Bone marrow derived mesenchymal stem cells (BM-MSCs) have been proposed to improve allografts used during hip revision. However, no study has reported the number of MSCs that could be associated with the allograft and the best technique to load MSCs in allografts. The optimal loading technique should combine methods to increase the initial cell density and create an appropriate environment to accelerate the efficiency of the cell-allograft constructs into clinically applicable grafts. We designed a study to evaluate the number of MSCs in an autograft femoral head considered as the gold standard and to determine the best operating room procedure for loading in allograft with MSCs to approach the same number as in an autograft femoral head. Therefore this study explored a potential of charging whole femoral head allografts with autologous MSCs from iliac crest aspirate for hip revision procedures.

First, the study evaluated the total number of mesenchymal stem cells (MSCs) in 1 cc of an average autograft femoral head; this number then serves as a target for loading allografts, in order to achieve the same density of MSCs. For the loading technique itself, several questions were asked and hence several options were investigated. For example, is it better to load the whole allograft or break it up into several fragments? Which way of injecting works best for the whole femoral head allograft (through cartilage or femoral neck)? How concentrated (in terms of MSCs) should the injected iliac crest marrow be? Bone marrow for injection in allografts was obtained from residual marrow from patients undergoing surgical procedures with concentrated bone marrow. With this bone marrow (with and without concentration) we tested different techniques (injection and soaking) to load stem cells in allografts of different sizes: bulk allografts, pieces or blocks (8 or 1 cm³ blocks) and morselized fragments (from 125 to 8 mm³) or particules (1 mm³). We also evaluated the release of MSCs from fragments of autografts and allografts loaded with MSCs in cultured medium.

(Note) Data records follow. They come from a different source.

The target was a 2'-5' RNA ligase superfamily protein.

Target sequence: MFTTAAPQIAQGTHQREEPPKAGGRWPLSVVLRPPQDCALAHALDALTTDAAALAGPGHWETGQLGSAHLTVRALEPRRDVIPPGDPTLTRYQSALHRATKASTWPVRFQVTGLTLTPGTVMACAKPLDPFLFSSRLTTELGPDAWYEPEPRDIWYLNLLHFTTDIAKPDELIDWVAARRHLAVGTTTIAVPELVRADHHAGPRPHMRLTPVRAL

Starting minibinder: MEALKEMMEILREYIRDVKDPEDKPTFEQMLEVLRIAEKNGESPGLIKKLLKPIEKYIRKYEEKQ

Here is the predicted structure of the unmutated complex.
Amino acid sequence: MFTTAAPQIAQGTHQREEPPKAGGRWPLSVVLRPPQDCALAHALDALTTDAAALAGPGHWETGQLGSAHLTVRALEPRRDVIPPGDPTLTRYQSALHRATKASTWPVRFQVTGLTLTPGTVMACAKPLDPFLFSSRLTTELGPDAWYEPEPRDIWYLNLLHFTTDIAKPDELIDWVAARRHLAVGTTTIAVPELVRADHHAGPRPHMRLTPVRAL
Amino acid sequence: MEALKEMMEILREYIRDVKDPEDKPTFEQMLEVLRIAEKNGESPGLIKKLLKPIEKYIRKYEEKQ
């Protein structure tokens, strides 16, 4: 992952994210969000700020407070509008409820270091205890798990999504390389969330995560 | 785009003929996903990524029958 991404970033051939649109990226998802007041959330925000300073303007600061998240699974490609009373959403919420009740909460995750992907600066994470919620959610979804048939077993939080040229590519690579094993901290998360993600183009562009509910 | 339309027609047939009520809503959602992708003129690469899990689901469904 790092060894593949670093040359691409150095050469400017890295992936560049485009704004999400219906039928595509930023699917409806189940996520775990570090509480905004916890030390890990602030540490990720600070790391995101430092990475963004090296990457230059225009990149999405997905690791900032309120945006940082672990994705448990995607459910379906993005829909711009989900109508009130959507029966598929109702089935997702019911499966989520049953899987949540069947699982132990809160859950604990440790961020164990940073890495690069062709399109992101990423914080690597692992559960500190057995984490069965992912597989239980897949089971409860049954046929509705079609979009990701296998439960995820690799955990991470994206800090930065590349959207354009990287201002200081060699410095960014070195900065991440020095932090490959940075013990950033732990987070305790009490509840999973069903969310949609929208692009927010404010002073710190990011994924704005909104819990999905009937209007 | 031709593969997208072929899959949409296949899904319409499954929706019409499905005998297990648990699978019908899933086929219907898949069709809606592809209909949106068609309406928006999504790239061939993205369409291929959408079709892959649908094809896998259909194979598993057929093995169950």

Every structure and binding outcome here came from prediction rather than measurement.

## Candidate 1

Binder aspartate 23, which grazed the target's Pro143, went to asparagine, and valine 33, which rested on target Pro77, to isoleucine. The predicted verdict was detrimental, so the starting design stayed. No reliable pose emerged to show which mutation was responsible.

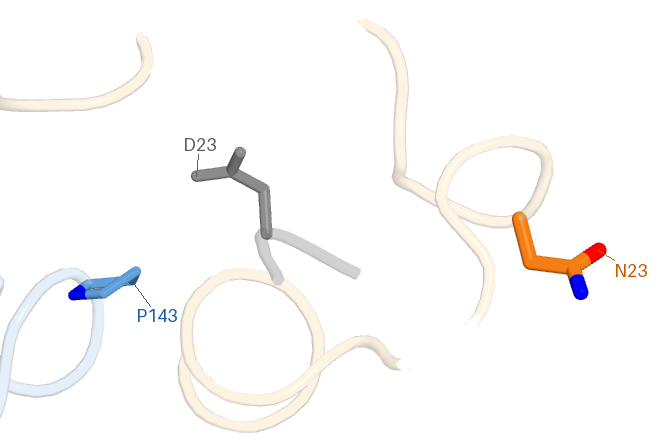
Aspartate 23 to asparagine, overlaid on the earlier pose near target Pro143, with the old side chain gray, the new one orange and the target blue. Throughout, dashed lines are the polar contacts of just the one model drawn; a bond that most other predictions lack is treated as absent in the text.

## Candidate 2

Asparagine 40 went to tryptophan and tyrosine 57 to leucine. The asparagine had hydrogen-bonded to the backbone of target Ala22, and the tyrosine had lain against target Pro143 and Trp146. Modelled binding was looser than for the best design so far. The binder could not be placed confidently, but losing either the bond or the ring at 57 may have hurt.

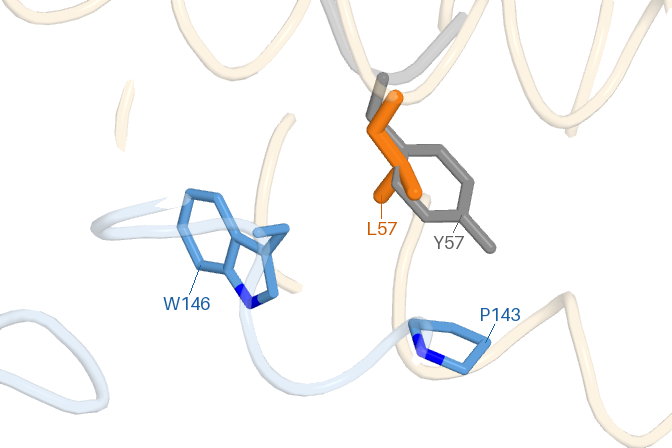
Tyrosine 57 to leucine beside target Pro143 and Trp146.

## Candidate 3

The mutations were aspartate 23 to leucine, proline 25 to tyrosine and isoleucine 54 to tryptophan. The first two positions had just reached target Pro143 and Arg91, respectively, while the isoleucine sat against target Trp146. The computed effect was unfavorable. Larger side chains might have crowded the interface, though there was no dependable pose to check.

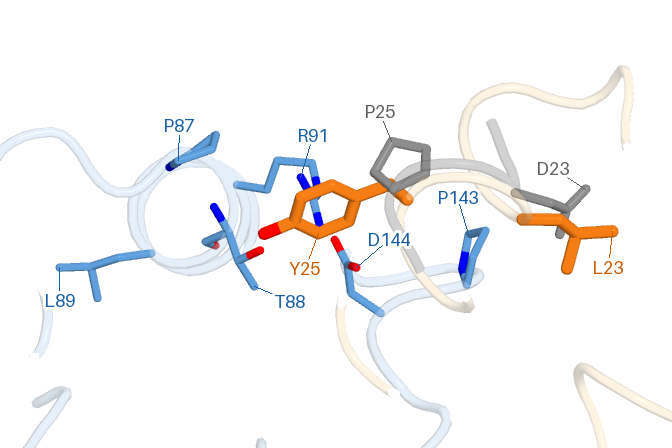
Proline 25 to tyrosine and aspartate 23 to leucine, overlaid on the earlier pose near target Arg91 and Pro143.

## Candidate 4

The femoral head autografts contained a lower concentration of MSCs than the iliac crests of the same patient. However, in absence of concentration, with bone marrow aspirated from the iliac crest, we were not able to load in the femoral head allograft the same number of MSCs as the number present in an autograft. The loaded volume of bone marrow (and the corresponding number of MSCs) depended on the technique (injecting, soaking) as well as on the volume and shape of the allografts. The seeding efficiency of loading MSCs in allografts increased with the concentration of MSCs in the bone marrow. With concentrated bone marrow, supercharging the allograft with MSCs (as compared with an autograft) was possible in the operating room, and the number of MSCs supercharged in allografts was predictable.

The loaded volume of bone marrow depended on the technique (injecting, soaking) as well as on the volume and shape of the allografts. With concentrated bone marrow, the allograft could be charged with a similar or higher number of MSCs than the number present in a femoral head autograft.